Pour les agents au contact des citoyens, “la remise en cause d’une expertise est parfois difficile à accepter” témoigne une participante. Exprimer sa colère pendant les réunions publiques est naturel, en particulier quand il s’agit de décisions qui vont avoir un impact direct sur le quotidien des citoyens (la mobilité, les écoles…), mais pour de nombreux agents, les attaques personnelles et l’instrumentalisation des émotions pour remettre en cause leur légitimité est une limite qu’il ne faut pas franchir.Il s’agit d’accepter le ressenti de l’autre, de garder de la distance nous explique-t-on.

L’expression de ces émotions ne concerne pas que les réunions physiques. Les participants pointent également la place des réseaux sociaux, où la désincarnation des relations interpersonnelles et le manque de recul favorisent la virulence des messages envoyés, alors que les agents se sentent d’autant plus exposés, “dans l’intimité de [leurs] logements”. Relevant l’expression parfois violente d’usagers sur les réseaux sociaux de la Ville et de l’Eurométropole de Strasbourg, une participante questionne : “La collectivité doit-elle se retirer d’un réseau social ?”.

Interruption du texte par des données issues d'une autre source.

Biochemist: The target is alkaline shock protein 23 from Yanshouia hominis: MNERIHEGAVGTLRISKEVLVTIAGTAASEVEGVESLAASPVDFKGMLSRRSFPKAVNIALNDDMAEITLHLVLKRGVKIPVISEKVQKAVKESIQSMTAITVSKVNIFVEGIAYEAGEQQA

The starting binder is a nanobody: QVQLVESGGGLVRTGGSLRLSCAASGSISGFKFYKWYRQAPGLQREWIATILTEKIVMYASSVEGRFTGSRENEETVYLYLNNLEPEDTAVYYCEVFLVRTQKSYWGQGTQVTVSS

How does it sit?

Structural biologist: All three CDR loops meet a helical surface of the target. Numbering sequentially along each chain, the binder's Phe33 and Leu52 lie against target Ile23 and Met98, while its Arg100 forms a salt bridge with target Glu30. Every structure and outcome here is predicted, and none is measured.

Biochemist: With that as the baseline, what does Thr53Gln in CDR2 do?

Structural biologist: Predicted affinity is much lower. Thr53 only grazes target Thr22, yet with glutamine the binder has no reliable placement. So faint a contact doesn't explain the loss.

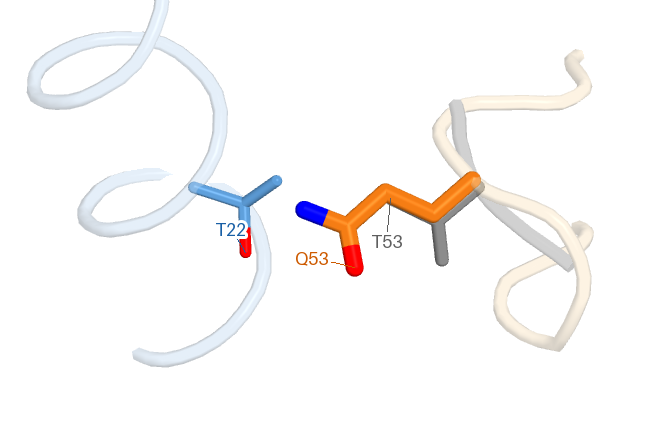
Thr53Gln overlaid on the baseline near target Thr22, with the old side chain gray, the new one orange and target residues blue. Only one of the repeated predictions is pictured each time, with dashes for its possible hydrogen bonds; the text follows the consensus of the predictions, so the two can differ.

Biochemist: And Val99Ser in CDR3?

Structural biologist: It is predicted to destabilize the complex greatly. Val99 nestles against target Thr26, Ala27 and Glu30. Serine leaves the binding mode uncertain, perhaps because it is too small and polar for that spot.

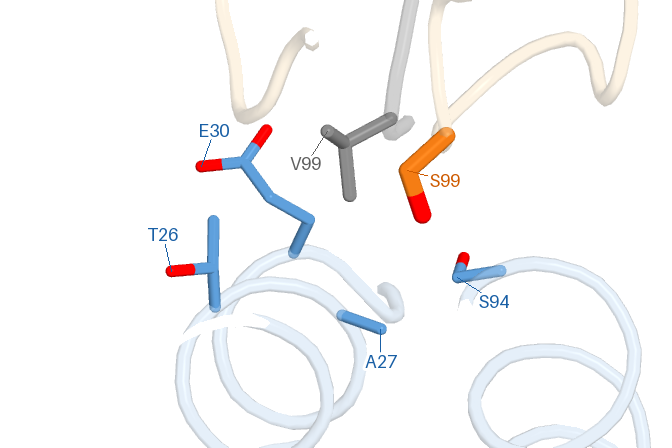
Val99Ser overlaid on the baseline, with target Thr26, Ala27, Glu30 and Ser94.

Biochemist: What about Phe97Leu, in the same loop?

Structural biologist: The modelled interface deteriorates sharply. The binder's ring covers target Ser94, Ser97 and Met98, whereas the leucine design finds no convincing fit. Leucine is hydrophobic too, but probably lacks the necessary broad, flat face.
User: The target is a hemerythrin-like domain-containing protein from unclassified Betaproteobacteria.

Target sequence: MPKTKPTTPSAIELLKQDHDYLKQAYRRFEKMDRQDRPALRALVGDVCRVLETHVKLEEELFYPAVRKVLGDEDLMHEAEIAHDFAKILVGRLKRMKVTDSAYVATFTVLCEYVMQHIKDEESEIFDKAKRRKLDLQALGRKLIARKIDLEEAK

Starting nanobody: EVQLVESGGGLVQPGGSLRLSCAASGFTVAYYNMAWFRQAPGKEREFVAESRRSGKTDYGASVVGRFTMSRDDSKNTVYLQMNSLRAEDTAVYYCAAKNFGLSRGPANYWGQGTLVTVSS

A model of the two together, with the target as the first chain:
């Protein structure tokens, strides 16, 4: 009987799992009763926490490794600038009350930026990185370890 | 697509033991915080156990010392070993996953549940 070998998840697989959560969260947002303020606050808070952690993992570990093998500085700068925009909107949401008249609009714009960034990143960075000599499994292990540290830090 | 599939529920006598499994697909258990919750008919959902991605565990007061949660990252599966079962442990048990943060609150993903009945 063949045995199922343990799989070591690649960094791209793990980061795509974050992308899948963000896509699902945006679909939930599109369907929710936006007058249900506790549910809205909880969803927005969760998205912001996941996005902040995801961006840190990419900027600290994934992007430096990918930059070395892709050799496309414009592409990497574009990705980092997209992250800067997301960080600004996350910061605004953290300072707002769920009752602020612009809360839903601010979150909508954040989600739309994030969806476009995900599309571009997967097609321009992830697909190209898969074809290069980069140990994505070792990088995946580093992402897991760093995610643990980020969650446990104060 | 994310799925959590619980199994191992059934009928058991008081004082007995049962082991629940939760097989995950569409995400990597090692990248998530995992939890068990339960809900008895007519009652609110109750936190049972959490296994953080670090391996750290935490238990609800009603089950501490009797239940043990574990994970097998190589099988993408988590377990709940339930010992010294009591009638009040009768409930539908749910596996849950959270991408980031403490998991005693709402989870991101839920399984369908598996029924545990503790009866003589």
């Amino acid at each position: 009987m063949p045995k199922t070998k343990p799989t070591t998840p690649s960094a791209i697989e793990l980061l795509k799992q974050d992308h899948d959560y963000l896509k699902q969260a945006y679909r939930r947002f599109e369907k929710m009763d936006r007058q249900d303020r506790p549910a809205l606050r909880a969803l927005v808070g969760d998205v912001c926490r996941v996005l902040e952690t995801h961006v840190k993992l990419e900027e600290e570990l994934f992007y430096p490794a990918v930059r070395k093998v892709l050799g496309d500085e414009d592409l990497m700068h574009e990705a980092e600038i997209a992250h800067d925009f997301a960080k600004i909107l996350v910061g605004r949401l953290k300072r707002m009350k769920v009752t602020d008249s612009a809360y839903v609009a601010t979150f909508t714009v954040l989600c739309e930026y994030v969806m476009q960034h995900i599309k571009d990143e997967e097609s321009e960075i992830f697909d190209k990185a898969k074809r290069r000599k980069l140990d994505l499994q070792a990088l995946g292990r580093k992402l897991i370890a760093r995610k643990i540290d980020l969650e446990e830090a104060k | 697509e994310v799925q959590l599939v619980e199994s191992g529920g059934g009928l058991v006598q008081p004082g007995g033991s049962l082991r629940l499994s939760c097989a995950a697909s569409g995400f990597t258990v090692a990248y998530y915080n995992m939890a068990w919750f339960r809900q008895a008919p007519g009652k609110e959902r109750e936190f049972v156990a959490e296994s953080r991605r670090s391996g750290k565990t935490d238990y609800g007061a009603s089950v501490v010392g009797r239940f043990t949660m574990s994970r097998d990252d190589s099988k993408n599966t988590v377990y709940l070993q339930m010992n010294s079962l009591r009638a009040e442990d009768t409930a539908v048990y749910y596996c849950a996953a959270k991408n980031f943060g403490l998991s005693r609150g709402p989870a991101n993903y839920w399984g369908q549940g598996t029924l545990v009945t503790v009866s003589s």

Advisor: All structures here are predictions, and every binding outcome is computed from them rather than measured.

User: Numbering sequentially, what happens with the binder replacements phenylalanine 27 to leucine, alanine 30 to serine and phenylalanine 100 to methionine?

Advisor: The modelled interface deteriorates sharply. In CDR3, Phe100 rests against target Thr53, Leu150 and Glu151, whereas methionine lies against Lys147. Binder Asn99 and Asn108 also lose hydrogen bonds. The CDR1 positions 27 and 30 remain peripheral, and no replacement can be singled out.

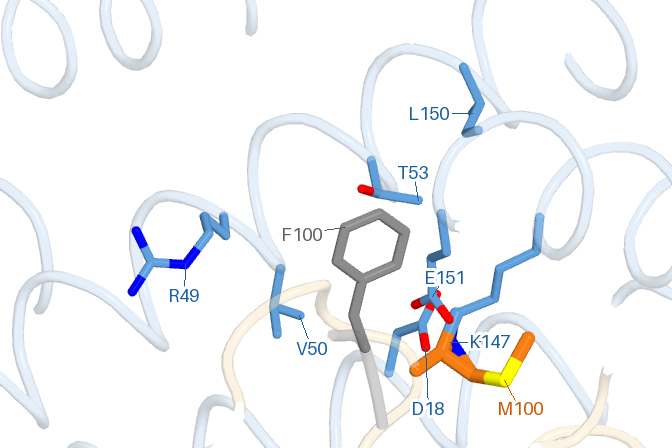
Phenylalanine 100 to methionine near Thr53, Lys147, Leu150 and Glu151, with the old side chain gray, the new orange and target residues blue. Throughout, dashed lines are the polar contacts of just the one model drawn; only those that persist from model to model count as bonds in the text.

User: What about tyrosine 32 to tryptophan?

De l’animation à la formation : l’accompagnement de l’expression des émotions

Comment alors accepter l’expression des émotions en évitant les débordements ? Poser un cadre dès le début d’une réunion peut paraître infantilisant pour les usagers, et s’avérer contre-productif, témoigne une participante. En réaction, une autre conseille de mettre en place un “saladier de questions” et un “mur des frustrations”. Quand le premier objet cherche à faciliter l’expression de tous, sans jugement, le second joue un rôle que l’on pourrait qualifier de cathartique en ce qu’il permet l’expression d’émotions qui pourraient être refoulées.

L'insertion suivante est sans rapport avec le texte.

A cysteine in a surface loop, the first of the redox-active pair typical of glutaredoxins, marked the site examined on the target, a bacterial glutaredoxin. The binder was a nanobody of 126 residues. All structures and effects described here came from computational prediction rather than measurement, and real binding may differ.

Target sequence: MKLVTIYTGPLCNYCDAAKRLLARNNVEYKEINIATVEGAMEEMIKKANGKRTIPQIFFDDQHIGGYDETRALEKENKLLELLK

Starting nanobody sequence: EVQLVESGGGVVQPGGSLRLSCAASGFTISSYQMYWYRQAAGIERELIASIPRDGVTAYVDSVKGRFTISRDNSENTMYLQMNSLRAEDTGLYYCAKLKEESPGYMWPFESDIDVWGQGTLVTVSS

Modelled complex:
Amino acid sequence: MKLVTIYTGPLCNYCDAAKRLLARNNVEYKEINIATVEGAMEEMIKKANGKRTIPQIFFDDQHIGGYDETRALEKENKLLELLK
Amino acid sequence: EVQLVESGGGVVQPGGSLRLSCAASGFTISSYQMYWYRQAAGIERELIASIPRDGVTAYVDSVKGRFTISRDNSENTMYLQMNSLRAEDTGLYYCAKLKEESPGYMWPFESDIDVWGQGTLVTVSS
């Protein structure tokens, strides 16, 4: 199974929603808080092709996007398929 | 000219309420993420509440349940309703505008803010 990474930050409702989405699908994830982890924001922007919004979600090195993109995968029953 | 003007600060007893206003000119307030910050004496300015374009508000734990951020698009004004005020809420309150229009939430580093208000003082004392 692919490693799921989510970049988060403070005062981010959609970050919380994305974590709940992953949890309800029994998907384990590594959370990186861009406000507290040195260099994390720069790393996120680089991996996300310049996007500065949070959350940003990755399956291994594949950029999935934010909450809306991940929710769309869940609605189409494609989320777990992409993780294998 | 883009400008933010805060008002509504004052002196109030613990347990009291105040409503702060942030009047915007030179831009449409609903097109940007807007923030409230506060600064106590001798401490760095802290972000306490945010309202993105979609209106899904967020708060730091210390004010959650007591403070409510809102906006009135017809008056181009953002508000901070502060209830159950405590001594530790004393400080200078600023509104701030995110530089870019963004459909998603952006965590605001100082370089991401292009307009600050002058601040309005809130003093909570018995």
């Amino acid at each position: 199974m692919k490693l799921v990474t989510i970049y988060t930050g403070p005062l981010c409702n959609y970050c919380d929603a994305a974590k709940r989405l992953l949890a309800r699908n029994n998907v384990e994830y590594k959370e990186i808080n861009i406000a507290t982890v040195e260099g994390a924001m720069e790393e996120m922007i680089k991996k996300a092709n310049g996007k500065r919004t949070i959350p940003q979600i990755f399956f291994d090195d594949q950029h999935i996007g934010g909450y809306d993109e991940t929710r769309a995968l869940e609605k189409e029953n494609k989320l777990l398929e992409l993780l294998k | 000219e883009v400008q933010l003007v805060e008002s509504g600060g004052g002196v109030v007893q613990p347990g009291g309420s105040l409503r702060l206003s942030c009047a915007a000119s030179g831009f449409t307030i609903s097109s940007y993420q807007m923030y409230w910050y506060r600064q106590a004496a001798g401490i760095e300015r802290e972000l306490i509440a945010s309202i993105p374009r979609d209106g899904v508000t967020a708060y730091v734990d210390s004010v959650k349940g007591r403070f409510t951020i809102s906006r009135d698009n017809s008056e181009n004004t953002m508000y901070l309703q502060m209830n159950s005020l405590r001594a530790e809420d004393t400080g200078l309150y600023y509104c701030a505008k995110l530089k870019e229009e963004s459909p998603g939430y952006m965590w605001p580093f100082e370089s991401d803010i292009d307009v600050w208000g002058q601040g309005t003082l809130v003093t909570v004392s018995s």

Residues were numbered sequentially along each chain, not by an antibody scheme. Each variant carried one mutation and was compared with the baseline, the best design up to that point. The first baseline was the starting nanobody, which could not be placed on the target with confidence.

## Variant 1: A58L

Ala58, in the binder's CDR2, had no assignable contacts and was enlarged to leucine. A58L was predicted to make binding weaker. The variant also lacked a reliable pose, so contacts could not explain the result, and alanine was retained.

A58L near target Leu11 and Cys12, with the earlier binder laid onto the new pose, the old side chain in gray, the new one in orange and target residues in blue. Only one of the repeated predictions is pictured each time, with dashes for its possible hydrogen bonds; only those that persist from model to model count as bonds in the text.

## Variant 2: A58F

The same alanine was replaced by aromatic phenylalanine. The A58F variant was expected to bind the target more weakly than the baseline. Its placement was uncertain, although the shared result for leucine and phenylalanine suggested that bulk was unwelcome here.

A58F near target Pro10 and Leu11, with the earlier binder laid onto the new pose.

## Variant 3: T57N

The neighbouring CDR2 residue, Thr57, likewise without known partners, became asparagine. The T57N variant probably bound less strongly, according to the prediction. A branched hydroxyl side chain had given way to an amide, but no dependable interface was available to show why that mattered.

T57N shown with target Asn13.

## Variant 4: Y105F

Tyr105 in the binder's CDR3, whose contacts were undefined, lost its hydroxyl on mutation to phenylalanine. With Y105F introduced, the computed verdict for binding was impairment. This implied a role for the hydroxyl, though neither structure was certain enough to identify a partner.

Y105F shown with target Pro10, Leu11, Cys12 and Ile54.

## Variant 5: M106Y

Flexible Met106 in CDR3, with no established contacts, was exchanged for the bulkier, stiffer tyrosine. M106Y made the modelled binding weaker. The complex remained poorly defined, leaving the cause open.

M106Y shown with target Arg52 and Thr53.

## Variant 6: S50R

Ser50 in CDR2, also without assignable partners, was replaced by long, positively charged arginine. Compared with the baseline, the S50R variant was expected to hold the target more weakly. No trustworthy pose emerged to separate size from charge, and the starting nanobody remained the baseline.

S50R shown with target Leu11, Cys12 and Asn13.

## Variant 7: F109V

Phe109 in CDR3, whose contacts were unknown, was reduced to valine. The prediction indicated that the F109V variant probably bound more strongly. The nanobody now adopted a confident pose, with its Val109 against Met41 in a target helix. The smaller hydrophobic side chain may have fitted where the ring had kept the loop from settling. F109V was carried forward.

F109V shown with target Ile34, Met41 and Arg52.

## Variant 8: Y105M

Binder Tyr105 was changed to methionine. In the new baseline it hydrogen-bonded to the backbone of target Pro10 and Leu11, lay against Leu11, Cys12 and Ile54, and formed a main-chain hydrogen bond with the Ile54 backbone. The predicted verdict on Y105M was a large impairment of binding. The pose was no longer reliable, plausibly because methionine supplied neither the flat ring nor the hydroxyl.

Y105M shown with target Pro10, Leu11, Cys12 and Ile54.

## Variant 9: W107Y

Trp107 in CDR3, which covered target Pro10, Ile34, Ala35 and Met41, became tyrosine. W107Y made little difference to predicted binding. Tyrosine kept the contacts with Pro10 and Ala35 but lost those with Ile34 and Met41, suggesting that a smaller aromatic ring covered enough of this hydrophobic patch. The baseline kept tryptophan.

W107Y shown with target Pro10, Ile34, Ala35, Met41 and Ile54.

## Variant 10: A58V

Plusieurs participants sont par ailleurs revenus sur la forme même des rencontres physiques de participation citoyenne. La récurrence des rencontres permet de construire une relation de confiance dans le temps long et de penser des solutions aux problèmes soulevés par les citoyens, au-delà de l’expression des mécontentements.  La transformation des assemblées de quartier en un format plus réduit, organisé autour d’un stand, permet quant à elle de conduire des discussions de manière plus approfondie et apaisée, en petits groupes, malgré une organisation plus gourmande en temps et en moyens, puisqu’il faut renouveler l’exercice pour chaque nouvel arrivant.

Ce manque de temps et de moyens pour engager des échanges poussés avec les citoyens de l’Eurométropole, a d’ailleurs été pointé par plusieurs participants, de même que la limite des exercices de participation ne représentant qu’une très petite fraction des habitants d’un quartier : “si je n’ai que douze personnes en réunion, est-ce que je peux dire que c’est ce que le quartier veut ?”

À nouveau, l’importance de la formation, individuelle comme collective, a été mise en avant : la communication non violente, qui demande de l’entraînement régulier, et le management, qui permet un retour sur soi-même avant de comprendre l’autre, ont été à ce titre mises en avant par les participants.